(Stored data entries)

Content starts

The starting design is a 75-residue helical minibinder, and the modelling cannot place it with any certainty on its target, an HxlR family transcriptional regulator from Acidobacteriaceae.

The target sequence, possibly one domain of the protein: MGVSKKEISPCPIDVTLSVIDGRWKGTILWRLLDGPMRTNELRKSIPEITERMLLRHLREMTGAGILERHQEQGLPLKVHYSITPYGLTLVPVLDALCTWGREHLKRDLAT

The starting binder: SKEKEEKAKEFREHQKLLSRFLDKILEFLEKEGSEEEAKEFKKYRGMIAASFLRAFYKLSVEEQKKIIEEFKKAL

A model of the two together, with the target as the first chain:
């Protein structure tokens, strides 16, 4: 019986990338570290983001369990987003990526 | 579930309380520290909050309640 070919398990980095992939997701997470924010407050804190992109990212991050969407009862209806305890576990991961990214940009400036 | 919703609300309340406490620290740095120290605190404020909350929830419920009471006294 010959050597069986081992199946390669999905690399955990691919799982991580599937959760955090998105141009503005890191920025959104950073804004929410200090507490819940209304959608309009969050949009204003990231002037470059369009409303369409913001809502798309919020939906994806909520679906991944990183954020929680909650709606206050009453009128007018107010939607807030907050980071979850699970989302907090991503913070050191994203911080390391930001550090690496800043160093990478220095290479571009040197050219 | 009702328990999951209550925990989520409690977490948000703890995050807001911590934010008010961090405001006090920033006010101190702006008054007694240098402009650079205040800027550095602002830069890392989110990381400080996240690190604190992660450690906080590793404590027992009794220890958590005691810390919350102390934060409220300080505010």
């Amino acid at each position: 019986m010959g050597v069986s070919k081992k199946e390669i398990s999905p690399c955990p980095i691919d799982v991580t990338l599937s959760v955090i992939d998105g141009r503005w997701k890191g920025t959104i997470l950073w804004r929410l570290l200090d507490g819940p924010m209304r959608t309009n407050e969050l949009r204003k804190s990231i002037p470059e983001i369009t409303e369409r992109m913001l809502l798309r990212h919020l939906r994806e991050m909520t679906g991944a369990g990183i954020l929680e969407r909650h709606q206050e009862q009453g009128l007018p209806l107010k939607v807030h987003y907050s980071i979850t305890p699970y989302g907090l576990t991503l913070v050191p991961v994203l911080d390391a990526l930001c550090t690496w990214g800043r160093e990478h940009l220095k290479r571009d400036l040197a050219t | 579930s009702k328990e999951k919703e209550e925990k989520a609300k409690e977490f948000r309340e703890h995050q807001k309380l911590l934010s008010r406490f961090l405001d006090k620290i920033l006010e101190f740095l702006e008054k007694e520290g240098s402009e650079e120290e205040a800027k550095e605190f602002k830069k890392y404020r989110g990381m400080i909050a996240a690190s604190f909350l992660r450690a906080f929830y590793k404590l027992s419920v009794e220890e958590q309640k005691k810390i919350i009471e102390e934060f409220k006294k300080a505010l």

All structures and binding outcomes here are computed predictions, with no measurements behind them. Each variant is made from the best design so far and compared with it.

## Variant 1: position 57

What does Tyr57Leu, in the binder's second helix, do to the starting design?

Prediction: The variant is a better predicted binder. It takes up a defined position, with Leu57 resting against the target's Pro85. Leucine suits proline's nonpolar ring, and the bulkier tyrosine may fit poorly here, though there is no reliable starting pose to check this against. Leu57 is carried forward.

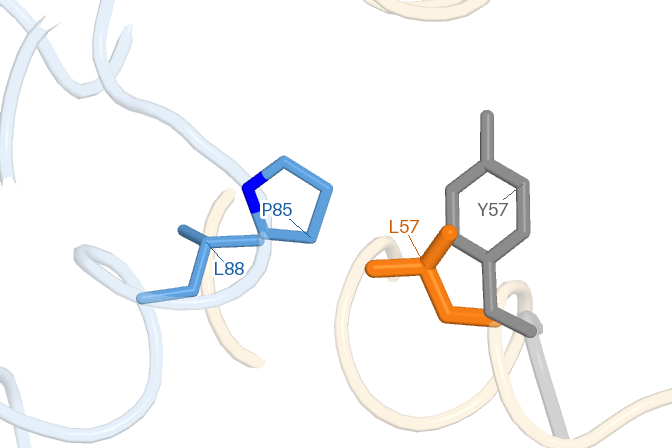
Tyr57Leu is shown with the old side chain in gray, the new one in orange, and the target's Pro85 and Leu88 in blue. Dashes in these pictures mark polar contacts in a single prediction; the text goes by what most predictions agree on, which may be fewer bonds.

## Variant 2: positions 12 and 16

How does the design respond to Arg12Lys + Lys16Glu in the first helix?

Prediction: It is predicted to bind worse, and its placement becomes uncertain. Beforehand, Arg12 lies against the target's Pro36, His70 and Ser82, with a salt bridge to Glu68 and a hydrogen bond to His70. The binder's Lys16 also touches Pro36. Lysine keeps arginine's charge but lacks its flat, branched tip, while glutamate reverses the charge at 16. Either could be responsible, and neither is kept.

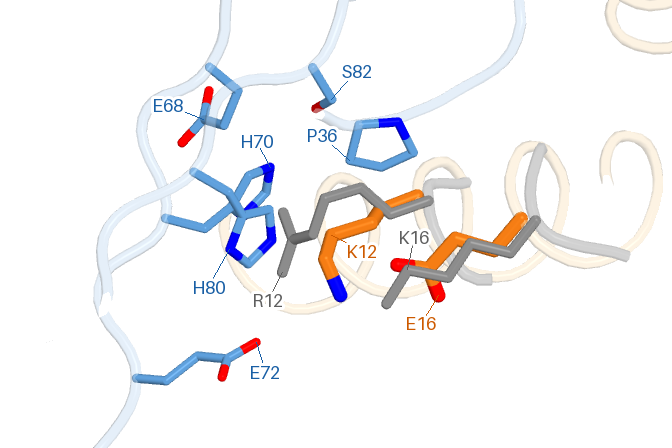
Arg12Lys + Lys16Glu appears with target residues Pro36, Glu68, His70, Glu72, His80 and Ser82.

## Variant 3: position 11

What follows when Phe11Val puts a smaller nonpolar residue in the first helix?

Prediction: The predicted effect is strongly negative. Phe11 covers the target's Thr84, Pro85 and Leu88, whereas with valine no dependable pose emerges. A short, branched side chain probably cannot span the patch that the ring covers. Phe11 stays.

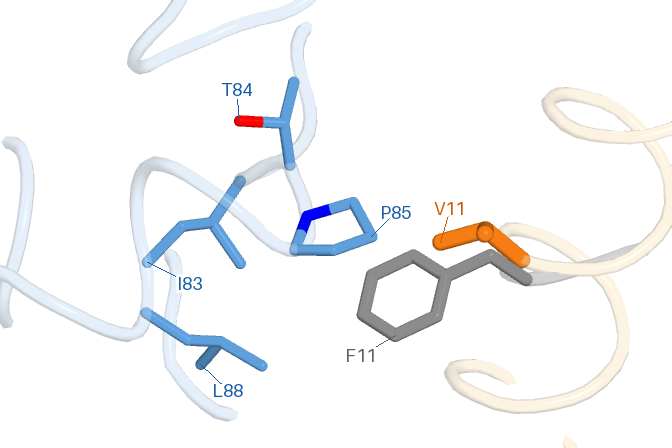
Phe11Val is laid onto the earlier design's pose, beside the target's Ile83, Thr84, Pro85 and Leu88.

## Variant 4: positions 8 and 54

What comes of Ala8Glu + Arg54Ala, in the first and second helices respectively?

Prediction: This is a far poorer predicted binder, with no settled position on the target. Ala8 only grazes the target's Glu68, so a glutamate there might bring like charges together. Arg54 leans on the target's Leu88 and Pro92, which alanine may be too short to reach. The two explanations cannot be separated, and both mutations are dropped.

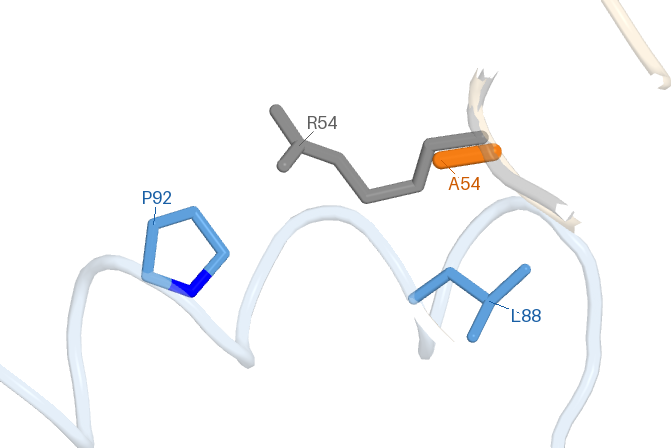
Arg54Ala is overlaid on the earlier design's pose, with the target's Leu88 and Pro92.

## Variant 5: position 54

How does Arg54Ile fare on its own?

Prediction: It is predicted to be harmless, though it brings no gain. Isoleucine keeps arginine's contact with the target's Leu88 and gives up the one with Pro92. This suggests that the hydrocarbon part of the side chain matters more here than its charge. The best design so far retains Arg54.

Content ends

Assigned task —
Reproduce the data verbatim. Do not carry any picture into the copy.

Response to this task —
The starting design is a 75-residue helical minibinder, and the modelling cannot place it with any certainty on its target, an HxlR family transcriptional regulator from Acidobacteriaceae.

The target sequence, possibly one domain of the protein: MGVSKKEISPCPIDVTLSVIDGRWKGTILWRLLDGPMRTNELRKSIPEITERMLLRHLREMTGAGILERHQEQGLPLKVHYSITPYGLTLVPVLDALCTWGREHLKRDLAT

The starting binder: SKEKEEKAKEFREHQKLLSRFLDKILEFLEKEGSEEEAKEFKKYRGMIAASFLRAFYKLSVEEQKKIIEEFKKAL

A model of the two together, with the target as the first chain:
């Protein structure tokens, strides 16, 4: 019986990338570290983001369990987003990526 | 579930309380520290909050309640 070919398990980095992939997701997470924010407050804190992109990212991050969407009862209806305890576990991961990214940009400036 | 919703609300309340406490620290740095120290605190404020909350929830419920009471006294 010959050597069986081992199946390669999905690399955990691919799982991580599937959760955090998105141009503005890191920025959104950073804004929410200090507490819940209304959608309009969050949009204003990231002037470059369009409303369409913001809502798309919020939906994806909520679906991944990183954020929680909650709606206050009453009128007018107010939607807030907050980071979850699970989302907090991503913070050191994203911080390391930001550090690496800043160093990478220095290479571009040197050219 | 009702328990999951209550925990989520409690977490948000703890995050807001911590934010008010961090405001006090920033006010101190702006008054007694240098402009650079205040800027550095602002830069890392989110990381400080996240690190604190992660450690906080590793404590027992009794220890958590005691810390919350102390934060409220300080505010």
């Amino acid at each position: 019986m010959g050597v069986s070919k081992k199946e390669i398990s999905p690399c955990p980095i691919d799982v991580t990338l599937s959760v955090i992939d998105g141009r503005w997701k890191g920025t959104i997470l950073w804004r929410l570290l200090d507490g819940p924010m209304r959608t309009n407050e969050l949009r204003k804190s990231i002037p470059e983001i369009t409303e369409r992109m913001l809502l798309r990212h919020l939906r994806e991050m909520t679906g991944a369990g990183i954020l929680e969407r909650h709606q206050e009862q009453g009128l007018p209806l107010k939607v807030h987003y907050s980071i979850t305890p699970y989302g907090l576990t991503l913070v050191p991961v994203l911080d390391a990526l930001c550090t690496w990214g800043r160093e990478h940009l220095k290479r571009d400036l040197a050219t | 579930s009702k328990e999951k919703e209550e925990k989520a609300k409690e977490f948000r309340e703890h995050q807001k309380l911590l934010s008010r406490f961090l405001d006090k620290i920033l006010e101190f740095l702006e008054k007694e520290g240098s402009e650079e120290e205040a800027k550095e605190f602002k830069k890392y404020r989110g990381m400080i909050a996240a690190s604190f909350l992660r450690a906080f929830y590793k404590l027992s419920v009794e220890e958590q309640k005691k810390i919350i009471e102390e934060f409220k006294k300080a505010l």

All structures and binding outcomes here are computed predictions, with no measurements behind them. Each variant is made from the best design so far and compared with it.

## Variant 1: position 57

What does Tyr57Leu, in the binder's second helix, do to the starting design?

Prediction: The variant is a better predicted binder. It takes up a defined position, with Leu57 resting against the target's Pro85. Leucine suits proline's nonpolar ring, and the bulkier tyrosine may fit poorly here, though there is no reliable starting pose to check this against. Leu57 is carried forward.

Tyr57Leu is shown with the old side chain in gray, the new one in orange, and the target's Pro85 and Leu88 in blue. Dashes in these pictures mark polar contacts in a single prediction; the text goes by what most predictions agree on, which may be fewer bonds.

## Variant 2: positions 12 and 16

How does the design respond to Arg12Lys + Lys16Glu in the first helix?

Prediction: It is predicted to bind worse, and its placement becomes uncertain. Beforehand, Arg12 lies against the target's Pro36, His70 and Ser82, with a salt bridge to Glu68 and a hydrogen bond to His70. The binder's Lys16 also touches Pro36. Lysine keeps arginine's charge but lacks its flat, branched tip, while glutamate reverses the charge at 16. Either could be responsible, and neither is kept.

Arg12Lys + Lys16Glu appears with target residues Pro36, Glu68, His70, Glu72, His80 and Ser82.

## Variant 3: position 11

What follows when Phe11Val puts a smaller nonpolar residue in the first helix?

Prediction: The predicted effect is strongly negative. Phe11 covers the target's Thr84, Pro85 and Leu88, whereas with valine no dependable pose emerges. A short, branched side chain probably cannot span the patch that the ring covers. Phe11 stays.

Phe11Val is laid onto the earlier design's pose, beside the target's Ile83, Thr84, Pro85 and Leu88.

## Variant 4: positions 8 and 54

What comes of Ala8Glu + Arg54Ala, in the first and second helices respectively?

Prediction: This is a far poorer predicted binder, with no settled position on the target. Ala8 only grazes the target's Glu68, so a glutamate there might bring like charges together. Arg54 leans on the target's Leu88 and Pro92, which alanine may be too short to reach. The two explanations cannot be separated, and both mutations are dropped.

Arg54Ala is overlaid on the earlier design's pose, with the target's Leu88 and Pro92.

## Variant 5: position 54

How does Arg54Ile fare on its own?

Prediction: It is predicted to be harmless, though it brings no gain. Isoleucine keeps arginine's contact with the target's Leu88 and gives up the one with Pro92. This suggests that the hydrocarbon part of the side chain matters more here than its charge. The best design so far retains Arg54.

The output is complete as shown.